Hassanzadeh also reached out to tropical climate dynamicist Ding Ma of Harvard to get another perspective. “We were able to show that changes in two important processes were joining forces and resulting in the strong signal from the models,” said Ma.
One of the processes was the Atlantic subtropical high, or Bermuda high, a semi-permanent area of high pressure that forms over the Atlantic Ocean during the summer. The other was the North American monsoon, an uptick in rainfall and thunderstorms over the southwestern United States and northwestern Mexico that typically occurs between July and September. Hassanzadeh said recent studies have shown that each of these are projected to change as climate warms.
The subtropical high is a clockwise circulation to the east that is projected to intensify and shift westward, producing more northward winds over Texas. The North American monsoon, to the west, produces a clockwise circulation high in the troposphere. That circulation is expected to weaken, resulting in increased, high-level northward winds over Texas, he said.

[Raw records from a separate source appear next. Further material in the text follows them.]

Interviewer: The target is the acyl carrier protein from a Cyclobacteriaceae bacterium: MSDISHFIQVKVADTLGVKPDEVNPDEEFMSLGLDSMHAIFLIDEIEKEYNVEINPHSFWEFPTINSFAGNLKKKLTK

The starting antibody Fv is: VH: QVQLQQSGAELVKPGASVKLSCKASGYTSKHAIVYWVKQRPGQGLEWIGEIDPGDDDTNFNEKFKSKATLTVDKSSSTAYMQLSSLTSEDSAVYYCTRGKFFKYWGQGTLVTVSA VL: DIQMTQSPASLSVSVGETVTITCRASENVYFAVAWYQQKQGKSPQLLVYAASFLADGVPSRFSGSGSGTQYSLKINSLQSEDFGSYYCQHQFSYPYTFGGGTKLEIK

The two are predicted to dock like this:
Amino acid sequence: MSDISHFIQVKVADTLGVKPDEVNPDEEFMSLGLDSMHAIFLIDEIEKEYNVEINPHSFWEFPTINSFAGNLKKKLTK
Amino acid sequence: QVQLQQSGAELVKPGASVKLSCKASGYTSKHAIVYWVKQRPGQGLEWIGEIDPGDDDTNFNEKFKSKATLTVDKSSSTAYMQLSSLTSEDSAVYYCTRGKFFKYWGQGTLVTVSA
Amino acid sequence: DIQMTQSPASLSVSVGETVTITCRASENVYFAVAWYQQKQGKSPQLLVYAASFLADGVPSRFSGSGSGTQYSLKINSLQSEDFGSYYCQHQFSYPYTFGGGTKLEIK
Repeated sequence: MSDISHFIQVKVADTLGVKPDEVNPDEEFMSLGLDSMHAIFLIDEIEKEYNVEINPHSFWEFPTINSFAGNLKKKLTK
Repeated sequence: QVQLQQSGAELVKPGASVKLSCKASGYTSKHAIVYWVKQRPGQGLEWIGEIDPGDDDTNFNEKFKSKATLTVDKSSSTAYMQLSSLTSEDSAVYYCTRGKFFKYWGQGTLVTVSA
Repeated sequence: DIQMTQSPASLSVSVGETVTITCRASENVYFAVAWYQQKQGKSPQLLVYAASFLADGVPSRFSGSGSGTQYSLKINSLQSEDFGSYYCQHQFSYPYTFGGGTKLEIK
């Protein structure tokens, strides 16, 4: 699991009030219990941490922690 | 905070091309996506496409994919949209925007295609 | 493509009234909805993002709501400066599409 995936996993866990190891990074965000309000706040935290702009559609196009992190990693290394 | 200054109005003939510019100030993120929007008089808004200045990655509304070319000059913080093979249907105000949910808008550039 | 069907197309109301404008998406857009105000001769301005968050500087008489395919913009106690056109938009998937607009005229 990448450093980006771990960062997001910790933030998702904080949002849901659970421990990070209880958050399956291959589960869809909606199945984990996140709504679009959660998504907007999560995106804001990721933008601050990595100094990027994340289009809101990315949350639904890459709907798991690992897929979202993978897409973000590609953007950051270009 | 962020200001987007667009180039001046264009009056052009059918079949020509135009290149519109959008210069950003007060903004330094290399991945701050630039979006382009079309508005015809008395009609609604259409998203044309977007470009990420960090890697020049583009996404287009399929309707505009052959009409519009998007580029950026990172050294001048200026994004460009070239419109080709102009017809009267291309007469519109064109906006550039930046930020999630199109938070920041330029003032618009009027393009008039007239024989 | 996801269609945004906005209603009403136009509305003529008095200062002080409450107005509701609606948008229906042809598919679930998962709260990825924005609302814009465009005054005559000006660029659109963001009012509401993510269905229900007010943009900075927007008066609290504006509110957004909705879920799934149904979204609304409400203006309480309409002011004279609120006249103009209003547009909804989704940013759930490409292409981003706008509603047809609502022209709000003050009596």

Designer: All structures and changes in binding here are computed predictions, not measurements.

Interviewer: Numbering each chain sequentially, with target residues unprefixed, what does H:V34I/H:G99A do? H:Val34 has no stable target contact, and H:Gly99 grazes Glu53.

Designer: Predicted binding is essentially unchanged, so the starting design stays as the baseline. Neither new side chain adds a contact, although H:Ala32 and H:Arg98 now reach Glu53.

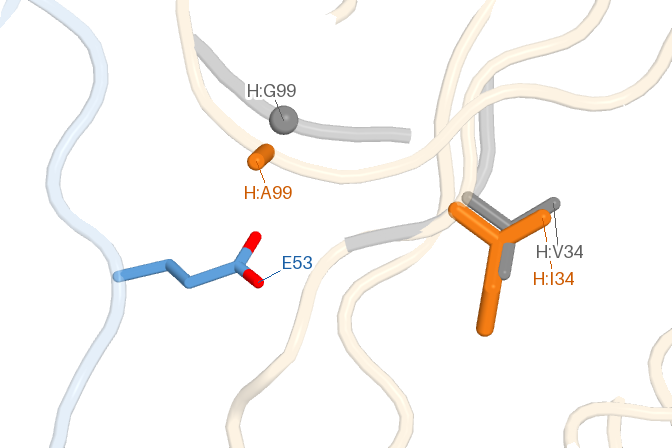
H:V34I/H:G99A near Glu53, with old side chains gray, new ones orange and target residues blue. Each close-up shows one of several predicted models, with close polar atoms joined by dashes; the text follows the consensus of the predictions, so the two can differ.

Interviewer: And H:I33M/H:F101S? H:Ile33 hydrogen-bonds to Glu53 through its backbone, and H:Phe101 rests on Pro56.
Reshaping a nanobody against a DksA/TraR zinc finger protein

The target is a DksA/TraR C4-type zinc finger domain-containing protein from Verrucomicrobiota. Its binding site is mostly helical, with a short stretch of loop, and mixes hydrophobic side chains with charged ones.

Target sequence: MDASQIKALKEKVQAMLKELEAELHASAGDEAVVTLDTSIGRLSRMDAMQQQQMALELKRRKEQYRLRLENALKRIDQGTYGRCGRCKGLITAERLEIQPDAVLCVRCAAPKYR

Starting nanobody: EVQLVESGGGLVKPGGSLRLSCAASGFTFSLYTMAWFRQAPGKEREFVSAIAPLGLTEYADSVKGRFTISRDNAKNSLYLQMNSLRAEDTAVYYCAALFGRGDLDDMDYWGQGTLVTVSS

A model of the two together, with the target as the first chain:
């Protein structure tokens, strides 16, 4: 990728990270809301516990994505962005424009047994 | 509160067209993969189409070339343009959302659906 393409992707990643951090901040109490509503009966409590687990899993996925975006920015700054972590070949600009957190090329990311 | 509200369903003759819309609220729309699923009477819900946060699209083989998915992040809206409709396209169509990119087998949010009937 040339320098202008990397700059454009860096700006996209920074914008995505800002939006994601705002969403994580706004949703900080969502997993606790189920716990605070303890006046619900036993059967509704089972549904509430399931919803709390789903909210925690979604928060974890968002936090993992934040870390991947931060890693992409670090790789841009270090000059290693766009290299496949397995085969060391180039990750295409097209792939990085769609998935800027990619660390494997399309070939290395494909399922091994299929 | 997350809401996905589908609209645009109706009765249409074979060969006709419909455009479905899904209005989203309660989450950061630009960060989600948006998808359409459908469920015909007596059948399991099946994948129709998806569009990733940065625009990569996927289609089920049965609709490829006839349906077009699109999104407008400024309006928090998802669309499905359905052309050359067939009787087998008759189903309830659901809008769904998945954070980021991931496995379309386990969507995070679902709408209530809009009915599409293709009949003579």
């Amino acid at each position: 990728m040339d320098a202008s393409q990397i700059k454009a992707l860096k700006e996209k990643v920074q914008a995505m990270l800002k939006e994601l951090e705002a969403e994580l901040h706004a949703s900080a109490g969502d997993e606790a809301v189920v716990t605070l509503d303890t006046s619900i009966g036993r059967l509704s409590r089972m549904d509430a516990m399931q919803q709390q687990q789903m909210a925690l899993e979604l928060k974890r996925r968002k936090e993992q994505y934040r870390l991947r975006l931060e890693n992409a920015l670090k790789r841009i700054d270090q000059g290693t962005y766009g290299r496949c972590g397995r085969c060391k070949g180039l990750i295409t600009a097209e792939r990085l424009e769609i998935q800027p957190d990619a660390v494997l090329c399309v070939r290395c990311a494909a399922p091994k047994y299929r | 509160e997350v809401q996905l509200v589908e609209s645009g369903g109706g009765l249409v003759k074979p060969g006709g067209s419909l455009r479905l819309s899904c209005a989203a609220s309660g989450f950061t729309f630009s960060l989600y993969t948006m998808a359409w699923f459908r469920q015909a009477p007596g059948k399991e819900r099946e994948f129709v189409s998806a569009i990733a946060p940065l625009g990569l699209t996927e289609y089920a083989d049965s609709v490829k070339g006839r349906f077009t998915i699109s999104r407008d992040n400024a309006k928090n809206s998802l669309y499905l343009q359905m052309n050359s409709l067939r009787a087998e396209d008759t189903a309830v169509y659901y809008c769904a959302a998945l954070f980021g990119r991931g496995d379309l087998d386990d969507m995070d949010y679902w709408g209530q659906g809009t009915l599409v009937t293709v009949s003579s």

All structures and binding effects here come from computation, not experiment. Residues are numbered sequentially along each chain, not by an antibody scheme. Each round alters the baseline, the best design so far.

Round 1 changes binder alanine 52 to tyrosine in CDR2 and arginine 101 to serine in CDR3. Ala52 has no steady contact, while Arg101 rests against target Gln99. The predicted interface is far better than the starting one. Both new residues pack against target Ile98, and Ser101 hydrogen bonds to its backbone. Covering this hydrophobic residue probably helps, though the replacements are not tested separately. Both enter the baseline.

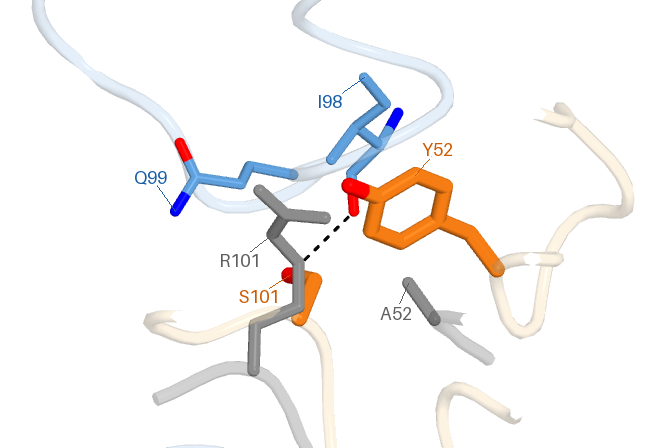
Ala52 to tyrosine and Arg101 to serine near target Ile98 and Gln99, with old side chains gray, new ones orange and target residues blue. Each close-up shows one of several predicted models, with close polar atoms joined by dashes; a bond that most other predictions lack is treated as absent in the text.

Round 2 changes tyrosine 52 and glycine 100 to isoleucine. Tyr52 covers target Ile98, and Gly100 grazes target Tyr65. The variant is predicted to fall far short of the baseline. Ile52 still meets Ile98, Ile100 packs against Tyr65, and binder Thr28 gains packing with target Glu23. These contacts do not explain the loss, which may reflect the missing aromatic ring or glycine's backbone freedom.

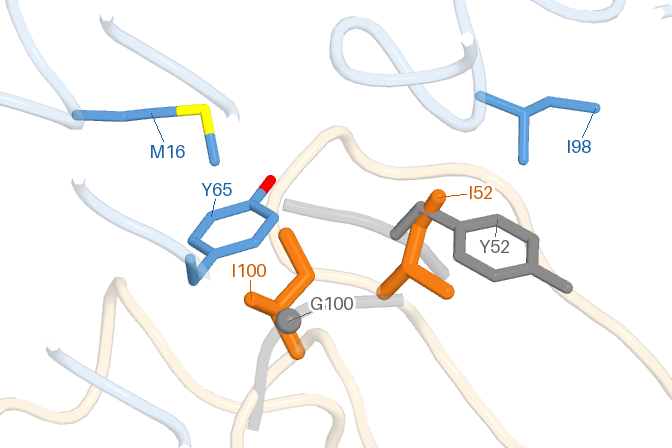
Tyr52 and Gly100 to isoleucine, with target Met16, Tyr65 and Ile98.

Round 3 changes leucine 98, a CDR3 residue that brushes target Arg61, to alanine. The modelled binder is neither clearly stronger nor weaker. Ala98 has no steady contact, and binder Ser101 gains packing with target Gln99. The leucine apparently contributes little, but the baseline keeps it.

Hassanzadeh said the increased northward winds from both east and west “gives you a strong reinforcing effect over the whole troposphere, up to about 10 kilometers, over Texas. This has important implications for the movement of future Texas hurricanes.”
Models showed that the effect extended into western Louisiana, but the picture became murkier as the researchers looked further east, he said.
“You don’t have the robust signal like you do over Texas,” Hassanzadeh said. “If you look at Florida, for instance, there’s a lot of variation in the models. This shows how important it is to conduct studies that focus on climate impacts in specific regions.”
The research was supported by the National Science Foundation, NASA, the National Academies of Sciences, Engineering and Medicine, Columbia’s Center for Climate and Life Fellows Program, the National Oceanic and Atmospheric Administration, and the New York State Energy Research and Development Authority.
Adapted from a press release by Rice University.